From fist-bumps to mobile phones, the late monarch did her best to keep up with societal changes.

And he described how she enjoyed acting as a child, recalling her performance with Paddington Bear during the jubilee celebrations earlier this year as “enchanting”.

Mr Brandreth, who was a close friend of Philip, said the death of the duke was “considerable” for the Queen as he was the last person she could be “normal” around.

He told BBC Breakfast: “She was extraordinary and it wasn’t simply because she was the Queen, I think it was the nature of her personality.

“That smile was electric.

“As the Queen grew older, she was conscious that her face sometimes looked a little bit grumpy unless she was smiling so she did flash that smile, but it was unbelievable.

“It really could light up a room.

“You saw it in that picture taken only on Tuesday, looking rather impish, clearly an elderly frail person, and yet with a twinkle in her eye.

“She had a wry sense of humour. I think the only thing that wasn’t on public display as much as it might have been over the years was her great sense of humour – never malicious, it was worldly wise.”

He said the monarch “wouldn’t have minded” being an actress.

“She was a different person for different generations, but my goodness, didn’t she do well to keep in touch?” he said.

“She could actually do a fist bump, she didn’t like mobile phones at the dining table, but she did know how to use one.

“To see her with Paddington Bear, just this last summer, only a few months ago, was a complete enchantment.

“I think that she wouldn’t have minded being an actress. I once had a conversation with her about Windsor Castle. She talked about the war and when she appeared in Christmas pantomimes, and said she’d rather enjoyed being principal boy.

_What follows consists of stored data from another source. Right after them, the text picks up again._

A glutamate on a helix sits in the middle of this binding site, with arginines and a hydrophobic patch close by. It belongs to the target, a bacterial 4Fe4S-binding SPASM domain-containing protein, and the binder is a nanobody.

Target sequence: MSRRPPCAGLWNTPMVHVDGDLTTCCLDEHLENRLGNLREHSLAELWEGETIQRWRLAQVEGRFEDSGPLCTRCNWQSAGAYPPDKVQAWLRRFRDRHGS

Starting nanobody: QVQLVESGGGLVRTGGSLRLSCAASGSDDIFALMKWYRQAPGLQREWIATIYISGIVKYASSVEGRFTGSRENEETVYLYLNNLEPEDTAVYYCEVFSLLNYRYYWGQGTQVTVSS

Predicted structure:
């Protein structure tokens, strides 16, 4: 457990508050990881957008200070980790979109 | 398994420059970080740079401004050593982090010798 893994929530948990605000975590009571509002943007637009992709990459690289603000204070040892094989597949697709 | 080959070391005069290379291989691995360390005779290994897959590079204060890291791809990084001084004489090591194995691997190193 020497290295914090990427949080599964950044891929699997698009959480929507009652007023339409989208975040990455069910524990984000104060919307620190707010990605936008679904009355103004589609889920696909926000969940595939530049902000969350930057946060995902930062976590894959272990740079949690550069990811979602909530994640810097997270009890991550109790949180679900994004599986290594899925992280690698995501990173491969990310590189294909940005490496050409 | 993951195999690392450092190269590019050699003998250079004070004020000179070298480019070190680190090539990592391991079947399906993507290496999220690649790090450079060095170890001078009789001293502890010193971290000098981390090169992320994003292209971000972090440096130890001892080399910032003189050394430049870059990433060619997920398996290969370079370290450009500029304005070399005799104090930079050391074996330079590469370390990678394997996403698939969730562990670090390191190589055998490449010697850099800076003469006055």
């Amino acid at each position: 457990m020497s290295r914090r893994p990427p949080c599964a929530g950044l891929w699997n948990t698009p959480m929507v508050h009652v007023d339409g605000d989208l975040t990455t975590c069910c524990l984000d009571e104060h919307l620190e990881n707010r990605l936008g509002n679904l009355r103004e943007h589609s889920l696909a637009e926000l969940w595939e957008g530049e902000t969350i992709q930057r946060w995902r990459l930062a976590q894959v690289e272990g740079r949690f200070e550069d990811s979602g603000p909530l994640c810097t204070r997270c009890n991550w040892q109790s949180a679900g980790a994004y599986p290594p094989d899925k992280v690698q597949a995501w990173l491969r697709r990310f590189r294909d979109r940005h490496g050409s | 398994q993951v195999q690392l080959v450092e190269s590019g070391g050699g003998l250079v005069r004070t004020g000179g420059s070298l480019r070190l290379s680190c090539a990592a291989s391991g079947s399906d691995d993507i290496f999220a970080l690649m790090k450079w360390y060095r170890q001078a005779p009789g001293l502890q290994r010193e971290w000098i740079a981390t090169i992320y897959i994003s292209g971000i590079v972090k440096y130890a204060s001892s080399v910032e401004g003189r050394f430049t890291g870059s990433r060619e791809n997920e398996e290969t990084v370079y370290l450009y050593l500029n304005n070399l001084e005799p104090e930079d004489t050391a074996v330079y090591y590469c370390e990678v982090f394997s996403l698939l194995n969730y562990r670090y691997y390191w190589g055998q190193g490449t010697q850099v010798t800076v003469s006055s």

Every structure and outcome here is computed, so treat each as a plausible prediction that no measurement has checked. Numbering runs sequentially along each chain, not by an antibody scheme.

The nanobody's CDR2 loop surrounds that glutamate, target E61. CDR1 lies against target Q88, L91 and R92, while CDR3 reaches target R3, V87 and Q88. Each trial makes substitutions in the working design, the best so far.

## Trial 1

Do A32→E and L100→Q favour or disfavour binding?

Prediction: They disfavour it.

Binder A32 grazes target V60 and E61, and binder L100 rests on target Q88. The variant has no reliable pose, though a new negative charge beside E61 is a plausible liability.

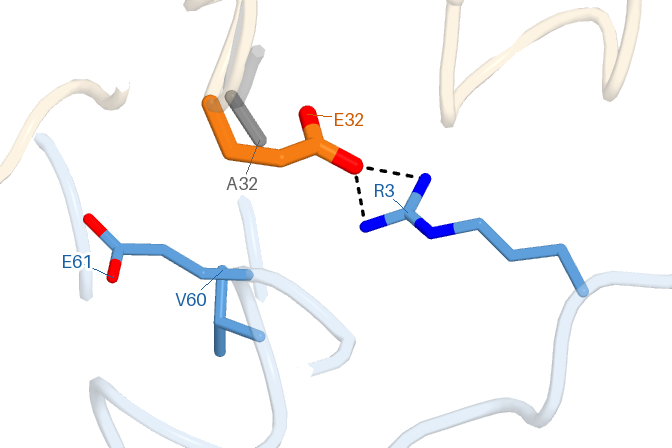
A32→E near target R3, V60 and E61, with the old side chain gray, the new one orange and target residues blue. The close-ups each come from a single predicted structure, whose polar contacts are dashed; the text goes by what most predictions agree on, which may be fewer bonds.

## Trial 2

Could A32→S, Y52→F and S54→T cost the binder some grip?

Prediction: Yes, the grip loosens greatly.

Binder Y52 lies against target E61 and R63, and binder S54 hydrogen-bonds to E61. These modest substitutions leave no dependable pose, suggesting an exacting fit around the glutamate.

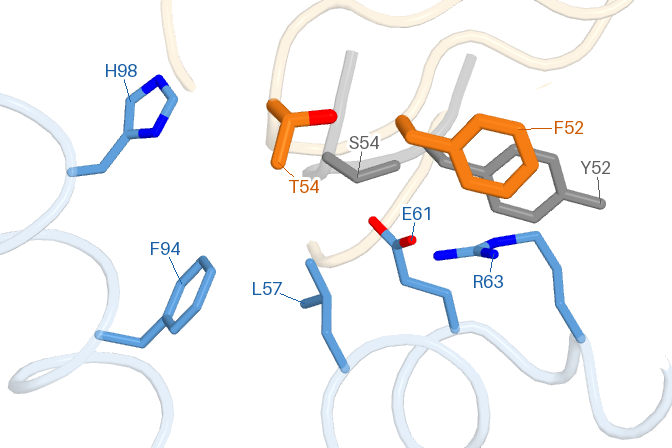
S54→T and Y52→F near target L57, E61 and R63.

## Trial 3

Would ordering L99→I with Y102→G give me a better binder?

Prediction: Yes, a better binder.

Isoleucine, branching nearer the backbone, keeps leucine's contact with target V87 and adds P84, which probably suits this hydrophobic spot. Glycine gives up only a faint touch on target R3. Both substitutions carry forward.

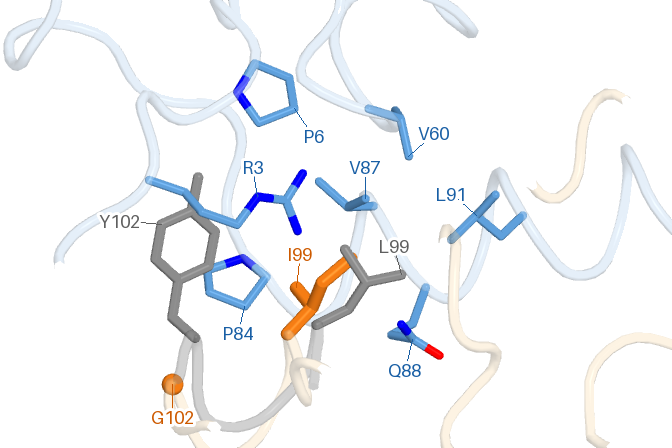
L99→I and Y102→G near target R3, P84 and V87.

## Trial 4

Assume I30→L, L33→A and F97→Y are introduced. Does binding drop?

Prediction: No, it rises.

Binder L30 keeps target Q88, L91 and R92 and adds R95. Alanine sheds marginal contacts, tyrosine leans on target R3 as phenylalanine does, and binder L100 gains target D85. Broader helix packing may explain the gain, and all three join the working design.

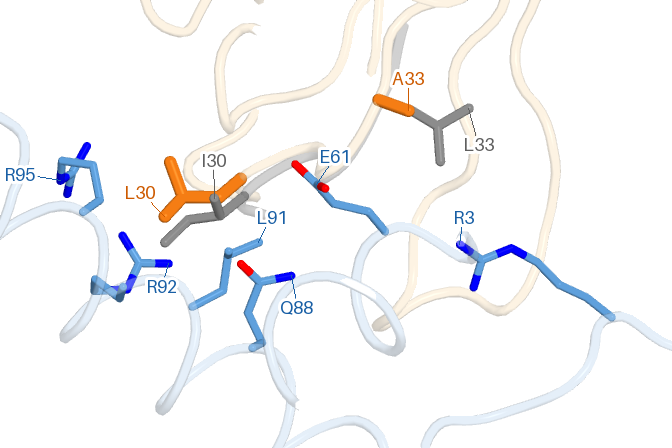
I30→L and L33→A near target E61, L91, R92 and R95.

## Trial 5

“I said, ‘Would you like to be an actress?’

“‘Well, maybe’.

“We could see that at the end of her life – what a brilliant actress she would have been.”

When you were with her she was very much herself, she was very unaffected, she was very easy to be with
— Gyles Brandreth

He said the Queen “never expressed admiration” for world leaders but had particular admiration for Nelson Mandela.

“At age 96, she met 15 British prime ministers, when you remember that first prime minister was Winston Churchill, who was born in 1874, the most recent Prime Minister, Liz Truss, was born in 1975 – a span of 100 years.

“She delivered one-to-one with all the world’s leaders that she met as the ambassador for the United Kingdom as the head of the Commonwealth – somebody who knew everybody, who literally had met every world leader… every United States president from President Truman onwards.

“She never expressed particular admiration for people even if you tried to test her, though I think she had a particular respect for Nelson Mandela because, as she said, she admired what he did in prison and emerged without rancour.

“She was a person who had no rancour. She was gracious, she was good. She was an example to us all. She was the best of us. And I think that brought out the best in us.”

He added: “She didn’t let her private life go into the public area, and she didn’t give interviews, but when you were with her she was very much herself, she was very unaffected, she was very easy to be with.

“I say that, but of course she was also the Queen and there was an always invisible moat around her because nobody ever treated the Queen quite normally.

“For her, I think the loss of a mother and her sister, and then her husband – the three people who could simply treat her as a woman – that was very considerable for her, because nobody else was entirely normal with her.

“Her children, of course, but even they would bow and curtsey to her at the beginning of each day.”